LOSS=tf.keras.losses.BinaryCrossentropy(from_logits=True)
METRICS=['accuracy']
EPOCHS=10

In [25]:

# Convert the feature columns into a tf.keras layer
all_features = tf.keras.layers.concatenate(encoded_features)

# design/build the model
x = tf.keras.layers.Dense(32, activation="relu")(all_features)
x = tf.keras.layers.Dropout(0.5)(x)
x = tf.keras.layers.Dense(64, activation="relu")(x)
x = tf.keras.layers.Dropout(0.5)(x)
output = tf.keras.layers.Dense(1)(x)
model = tf.keras.Model(all_inputs, output)

In [26]:

# compile the model
model.compile(optimizer=OPTIMIZER, loss=LOSS, metrics=METRICS)

In [27]:

# fit the model
model.fit(train_ds, epochs=EPOCHS)

Out[27]:

Epoch 1/10
109/109 [==============================] - 1s 2ms/step - loss: 0.6261 - accuracy: 0.4711
Epoch 2/10
109/109 [==============================] - 0s 3ms/step - loss: 0.5939 - accuracy: 0.6967
Epoch 3/10
109/109 [==============================] - 0s 3ms/step - loss: 0.5900 - accuracy: 0.6993
Epoch 4/10
109/109 [==============================] - 0s 3ms/step - loss: 0.5846 - accuracy: 0.7146
Epoch 5/10
109/109 [==============================] - 0s 3ms/step - loss: 0.5824 - accuracy: 0.7178
Epoch 6/10
109/109 [==============================] - 0s 2ms/step - loss: 0.5778 - accuracy: 0.7233
Epoch 7/10
109/109 [==============================] - 0s 3ms/step - loss: 0.5810 - accuracy: 0.7083
Epoch 8/10
109/109 [==============================] - 0s 3ms/step - loss: 0.5791 - accuracy: 0.7149
Epoch 9/10
109/109 [==============================] - 0s 3ms/step - loss: 0.5742 - accuracy: 0.7207
Epoch 10/10
109/109 [==============================] - 0s 2ms/step - loss: 0.5797 - accuracy: 0.7083

<keras.callbacks.History at 0x7f743229fe90>

Infer on the test data

In [28]:

res = model.evaluate(test_ds)
print("test loss, test acc:", res)

Out[28]:

109/109 [==============================] - 0s 2ms/step - loss: 0.5696 - accuracy: 0.7383
test loss, test acc: [0.569588840007782, 0.7383015751838684]

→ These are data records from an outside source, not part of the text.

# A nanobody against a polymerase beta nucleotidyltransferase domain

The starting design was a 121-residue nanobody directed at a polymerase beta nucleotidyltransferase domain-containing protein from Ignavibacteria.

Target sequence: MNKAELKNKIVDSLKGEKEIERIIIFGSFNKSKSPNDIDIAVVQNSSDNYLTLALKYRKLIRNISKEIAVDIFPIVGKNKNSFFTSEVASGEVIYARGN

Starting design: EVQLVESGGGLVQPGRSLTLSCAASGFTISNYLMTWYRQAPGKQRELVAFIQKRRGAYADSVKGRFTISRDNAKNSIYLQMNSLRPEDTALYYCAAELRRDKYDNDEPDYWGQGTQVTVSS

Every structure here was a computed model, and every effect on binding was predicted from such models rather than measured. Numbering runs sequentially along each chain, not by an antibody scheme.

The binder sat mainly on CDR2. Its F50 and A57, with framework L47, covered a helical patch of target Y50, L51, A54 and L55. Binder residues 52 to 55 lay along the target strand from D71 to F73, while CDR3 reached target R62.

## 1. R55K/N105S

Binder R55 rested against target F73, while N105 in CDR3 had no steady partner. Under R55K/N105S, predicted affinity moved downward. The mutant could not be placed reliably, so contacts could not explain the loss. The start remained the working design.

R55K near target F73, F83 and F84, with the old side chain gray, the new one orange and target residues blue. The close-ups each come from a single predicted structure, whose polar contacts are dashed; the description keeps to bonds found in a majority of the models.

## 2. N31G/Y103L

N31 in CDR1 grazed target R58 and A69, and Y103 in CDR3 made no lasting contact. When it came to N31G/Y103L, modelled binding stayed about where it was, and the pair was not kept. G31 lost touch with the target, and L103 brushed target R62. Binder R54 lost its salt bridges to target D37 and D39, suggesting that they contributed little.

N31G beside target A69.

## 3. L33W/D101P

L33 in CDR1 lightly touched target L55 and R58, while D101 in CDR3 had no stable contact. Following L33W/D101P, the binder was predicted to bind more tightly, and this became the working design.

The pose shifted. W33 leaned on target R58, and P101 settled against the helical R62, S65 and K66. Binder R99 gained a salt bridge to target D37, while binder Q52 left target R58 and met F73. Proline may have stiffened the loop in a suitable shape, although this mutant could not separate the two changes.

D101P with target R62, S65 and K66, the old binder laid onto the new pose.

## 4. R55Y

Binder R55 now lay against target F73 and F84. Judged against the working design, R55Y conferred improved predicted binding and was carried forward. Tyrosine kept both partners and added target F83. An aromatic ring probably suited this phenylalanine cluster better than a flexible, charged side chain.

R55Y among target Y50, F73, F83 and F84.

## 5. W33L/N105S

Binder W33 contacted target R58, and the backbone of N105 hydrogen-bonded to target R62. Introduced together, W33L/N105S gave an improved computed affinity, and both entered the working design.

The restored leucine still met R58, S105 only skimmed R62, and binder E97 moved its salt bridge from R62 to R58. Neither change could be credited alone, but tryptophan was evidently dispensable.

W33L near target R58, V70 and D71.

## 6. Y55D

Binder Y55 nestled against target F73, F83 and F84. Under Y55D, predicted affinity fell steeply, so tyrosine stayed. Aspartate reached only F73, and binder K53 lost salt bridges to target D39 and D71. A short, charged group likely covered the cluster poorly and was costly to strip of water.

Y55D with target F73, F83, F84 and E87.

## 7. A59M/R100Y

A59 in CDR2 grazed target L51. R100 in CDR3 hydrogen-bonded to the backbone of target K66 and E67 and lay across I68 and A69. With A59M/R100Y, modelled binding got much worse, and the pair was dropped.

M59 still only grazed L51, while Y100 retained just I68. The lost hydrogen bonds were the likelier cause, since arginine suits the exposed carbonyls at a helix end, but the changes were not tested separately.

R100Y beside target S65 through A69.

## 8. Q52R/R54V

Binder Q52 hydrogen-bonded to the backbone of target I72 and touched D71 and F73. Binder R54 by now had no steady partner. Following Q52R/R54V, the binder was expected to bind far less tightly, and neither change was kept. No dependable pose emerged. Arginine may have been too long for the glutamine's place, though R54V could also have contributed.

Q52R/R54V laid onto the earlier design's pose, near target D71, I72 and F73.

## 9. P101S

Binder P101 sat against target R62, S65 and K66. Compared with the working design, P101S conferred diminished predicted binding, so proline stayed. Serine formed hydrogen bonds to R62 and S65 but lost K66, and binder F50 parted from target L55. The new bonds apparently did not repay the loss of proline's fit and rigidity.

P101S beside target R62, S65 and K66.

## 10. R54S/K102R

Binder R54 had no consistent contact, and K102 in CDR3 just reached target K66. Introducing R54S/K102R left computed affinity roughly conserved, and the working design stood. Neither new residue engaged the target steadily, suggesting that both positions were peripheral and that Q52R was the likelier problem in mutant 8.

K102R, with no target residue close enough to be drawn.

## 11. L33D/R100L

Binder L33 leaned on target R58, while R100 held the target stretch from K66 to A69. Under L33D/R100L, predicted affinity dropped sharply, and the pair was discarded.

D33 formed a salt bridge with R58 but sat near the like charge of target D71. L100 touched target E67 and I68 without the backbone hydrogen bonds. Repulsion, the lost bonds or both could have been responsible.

Note: Since the goal of this tutorial is to demonstrate Tensorflow-IO's capability to prepare tf.data.Datasets from mongodb and train tf.keras models directly, improving the accuracy of the models is out of the current scope. However, the user can explore the dataset and play around with the feature columns and model architectures to get a better classification performance.